# [WHAT THE TASK REQUIRES]
What is needed is an exact copy of the lines in the listing below, from the one with "2. Q: True or" up to and including the one with "A: False; the", with no other lines.

------------------------------

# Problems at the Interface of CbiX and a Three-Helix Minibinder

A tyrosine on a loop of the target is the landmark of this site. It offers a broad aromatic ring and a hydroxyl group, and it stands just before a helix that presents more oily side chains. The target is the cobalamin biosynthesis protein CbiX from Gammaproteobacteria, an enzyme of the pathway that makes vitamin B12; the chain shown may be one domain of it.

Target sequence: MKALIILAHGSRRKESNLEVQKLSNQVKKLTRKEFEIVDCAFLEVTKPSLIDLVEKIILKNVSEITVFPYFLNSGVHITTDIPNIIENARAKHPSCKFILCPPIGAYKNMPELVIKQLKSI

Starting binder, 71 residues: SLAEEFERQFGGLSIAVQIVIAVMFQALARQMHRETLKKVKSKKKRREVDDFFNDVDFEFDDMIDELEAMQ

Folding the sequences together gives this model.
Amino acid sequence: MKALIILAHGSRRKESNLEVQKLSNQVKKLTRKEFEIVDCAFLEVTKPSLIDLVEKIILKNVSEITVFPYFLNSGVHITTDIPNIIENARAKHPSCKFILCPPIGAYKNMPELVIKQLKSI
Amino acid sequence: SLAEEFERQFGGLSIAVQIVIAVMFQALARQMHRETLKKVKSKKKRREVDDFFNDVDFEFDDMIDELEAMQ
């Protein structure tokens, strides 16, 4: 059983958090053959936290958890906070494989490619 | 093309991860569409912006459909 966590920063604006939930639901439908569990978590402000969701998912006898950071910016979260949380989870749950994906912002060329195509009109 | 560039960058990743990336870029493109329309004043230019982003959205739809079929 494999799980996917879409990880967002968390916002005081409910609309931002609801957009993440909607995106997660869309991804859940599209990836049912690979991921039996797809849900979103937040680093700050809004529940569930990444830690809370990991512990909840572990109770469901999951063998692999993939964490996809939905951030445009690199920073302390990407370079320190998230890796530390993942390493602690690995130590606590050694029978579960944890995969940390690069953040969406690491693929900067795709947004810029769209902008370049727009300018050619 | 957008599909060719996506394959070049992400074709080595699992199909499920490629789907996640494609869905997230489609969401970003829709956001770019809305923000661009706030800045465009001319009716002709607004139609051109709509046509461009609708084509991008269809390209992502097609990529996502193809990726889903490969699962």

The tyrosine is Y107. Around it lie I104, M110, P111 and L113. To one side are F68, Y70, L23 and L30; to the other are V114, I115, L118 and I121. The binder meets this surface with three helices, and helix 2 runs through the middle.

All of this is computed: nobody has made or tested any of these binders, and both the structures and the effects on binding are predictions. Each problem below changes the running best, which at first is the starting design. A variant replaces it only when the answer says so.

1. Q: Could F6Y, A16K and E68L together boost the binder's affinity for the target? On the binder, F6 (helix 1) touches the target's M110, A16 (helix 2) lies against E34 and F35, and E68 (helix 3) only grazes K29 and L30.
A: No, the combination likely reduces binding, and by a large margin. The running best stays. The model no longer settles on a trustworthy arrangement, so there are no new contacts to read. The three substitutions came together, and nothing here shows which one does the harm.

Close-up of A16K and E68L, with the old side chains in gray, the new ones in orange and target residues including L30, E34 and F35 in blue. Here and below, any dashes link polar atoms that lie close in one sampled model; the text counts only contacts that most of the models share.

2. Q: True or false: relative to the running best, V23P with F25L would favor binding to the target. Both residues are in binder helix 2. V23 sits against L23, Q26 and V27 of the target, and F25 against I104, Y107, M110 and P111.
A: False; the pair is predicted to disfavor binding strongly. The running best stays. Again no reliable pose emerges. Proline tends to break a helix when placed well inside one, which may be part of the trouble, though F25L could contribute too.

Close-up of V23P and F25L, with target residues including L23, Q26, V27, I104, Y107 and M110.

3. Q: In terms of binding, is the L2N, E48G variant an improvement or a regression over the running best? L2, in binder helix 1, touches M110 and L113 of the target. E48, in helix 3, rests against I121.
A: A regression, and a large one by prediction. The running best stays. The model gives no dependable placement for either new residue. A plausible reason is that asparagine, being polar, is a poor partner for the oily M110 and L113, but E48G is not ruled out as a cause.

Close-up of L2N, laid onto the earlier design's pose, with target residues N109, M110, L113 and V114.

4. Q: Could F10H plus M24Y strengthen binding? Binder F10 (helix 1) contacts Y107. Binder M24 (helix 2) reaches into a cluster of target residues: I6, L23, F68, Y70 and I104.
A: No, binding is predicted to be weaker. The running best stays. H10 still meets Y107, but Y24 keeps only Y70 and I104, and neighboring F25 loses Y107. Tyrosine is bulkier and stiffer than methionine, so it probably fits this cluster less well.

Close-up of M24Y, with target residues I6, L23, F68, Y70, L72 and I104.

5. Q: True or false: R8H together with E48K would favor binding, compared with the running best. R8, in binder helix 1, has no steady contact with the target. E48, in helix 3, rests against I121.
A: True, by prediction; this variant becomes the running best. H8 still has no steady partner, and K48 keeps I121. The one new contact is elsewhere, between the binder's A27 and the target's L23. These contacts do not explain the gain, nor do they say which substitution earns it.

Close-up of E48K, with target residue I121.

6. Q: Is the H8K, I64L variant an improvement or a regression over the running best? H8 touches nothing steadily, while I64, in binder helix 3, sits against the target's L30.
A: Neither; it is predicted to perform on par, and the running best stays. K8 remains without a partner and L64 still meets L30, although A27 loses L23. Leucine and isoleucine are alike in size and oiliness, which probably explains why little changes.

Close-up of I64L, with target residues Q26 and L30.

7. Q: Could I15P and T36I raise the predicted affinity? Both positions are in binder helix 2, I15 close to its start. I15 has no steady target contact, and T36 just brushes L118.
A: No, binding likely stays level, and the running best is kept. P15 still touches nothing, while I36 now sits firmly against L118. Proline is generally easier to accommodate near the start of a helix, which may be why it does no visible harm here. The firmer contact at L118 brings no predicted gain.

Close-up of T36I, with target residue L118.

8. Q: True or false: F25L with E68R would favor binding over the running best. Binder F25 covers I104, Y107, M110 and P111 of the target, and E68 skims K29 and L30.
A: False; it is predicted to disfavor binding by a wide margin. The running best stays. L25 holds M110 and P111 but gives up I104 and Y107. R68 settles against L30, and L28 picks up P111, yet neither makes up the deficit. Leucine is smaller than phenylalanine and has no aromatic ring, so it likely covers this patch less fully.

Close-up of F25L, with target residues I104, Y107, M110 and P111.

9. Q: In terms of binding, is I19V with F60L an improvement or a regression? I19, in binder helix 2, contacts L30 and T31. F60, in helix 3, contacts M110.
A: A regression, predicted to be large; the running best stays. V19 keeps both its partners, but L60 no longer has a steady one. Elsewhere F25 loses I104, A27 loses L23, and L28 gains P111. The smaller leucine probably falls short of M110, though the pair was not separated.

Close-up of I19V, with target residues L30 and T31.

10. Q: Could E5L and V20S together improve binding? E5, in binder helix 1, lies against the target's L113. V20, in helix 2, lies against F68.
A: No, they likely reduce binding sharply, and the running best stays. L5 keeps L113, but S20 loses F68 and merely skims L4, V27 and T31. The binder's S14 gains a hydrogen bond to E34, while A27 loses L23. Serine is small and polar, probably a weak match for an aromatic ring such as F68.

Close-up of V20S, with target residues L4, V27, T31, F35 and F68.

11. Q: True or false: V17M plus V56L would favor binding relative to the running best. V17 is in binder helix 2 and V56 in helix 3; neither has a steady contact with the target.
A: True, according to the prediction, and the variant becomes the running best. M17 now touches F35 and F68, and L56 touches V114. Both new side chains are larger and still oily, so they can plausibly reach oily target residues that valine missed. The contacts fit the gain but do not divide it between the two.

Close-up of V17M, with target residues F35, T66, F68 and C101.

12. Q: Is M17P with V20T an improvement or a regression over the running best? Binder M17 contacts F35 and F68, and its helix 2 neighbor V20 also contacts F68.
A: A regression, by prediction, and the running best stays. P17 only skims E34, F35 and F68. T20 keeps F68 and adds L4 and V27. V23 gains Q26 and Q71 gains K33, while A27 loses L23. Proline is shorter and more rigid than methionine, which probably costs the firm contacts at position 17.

------------------------------

# [SOLUTION FOR THIS EXERCISE]
2. Q: True or false: relative to the running best, V23P with F25L would favor binding to the target. Both residues are in binder helix 2. V23 sits against L23, Q26 and V27 of the target, and F25 against I104, Y107, M110 and P111.
A: False; the pair is predicted to disfavor binding strongly. The running best stays. Again no reliable pose emerges. Proline tends to break a helix when placed well inside one, which may be part of the trouble, though F25L could contribute too.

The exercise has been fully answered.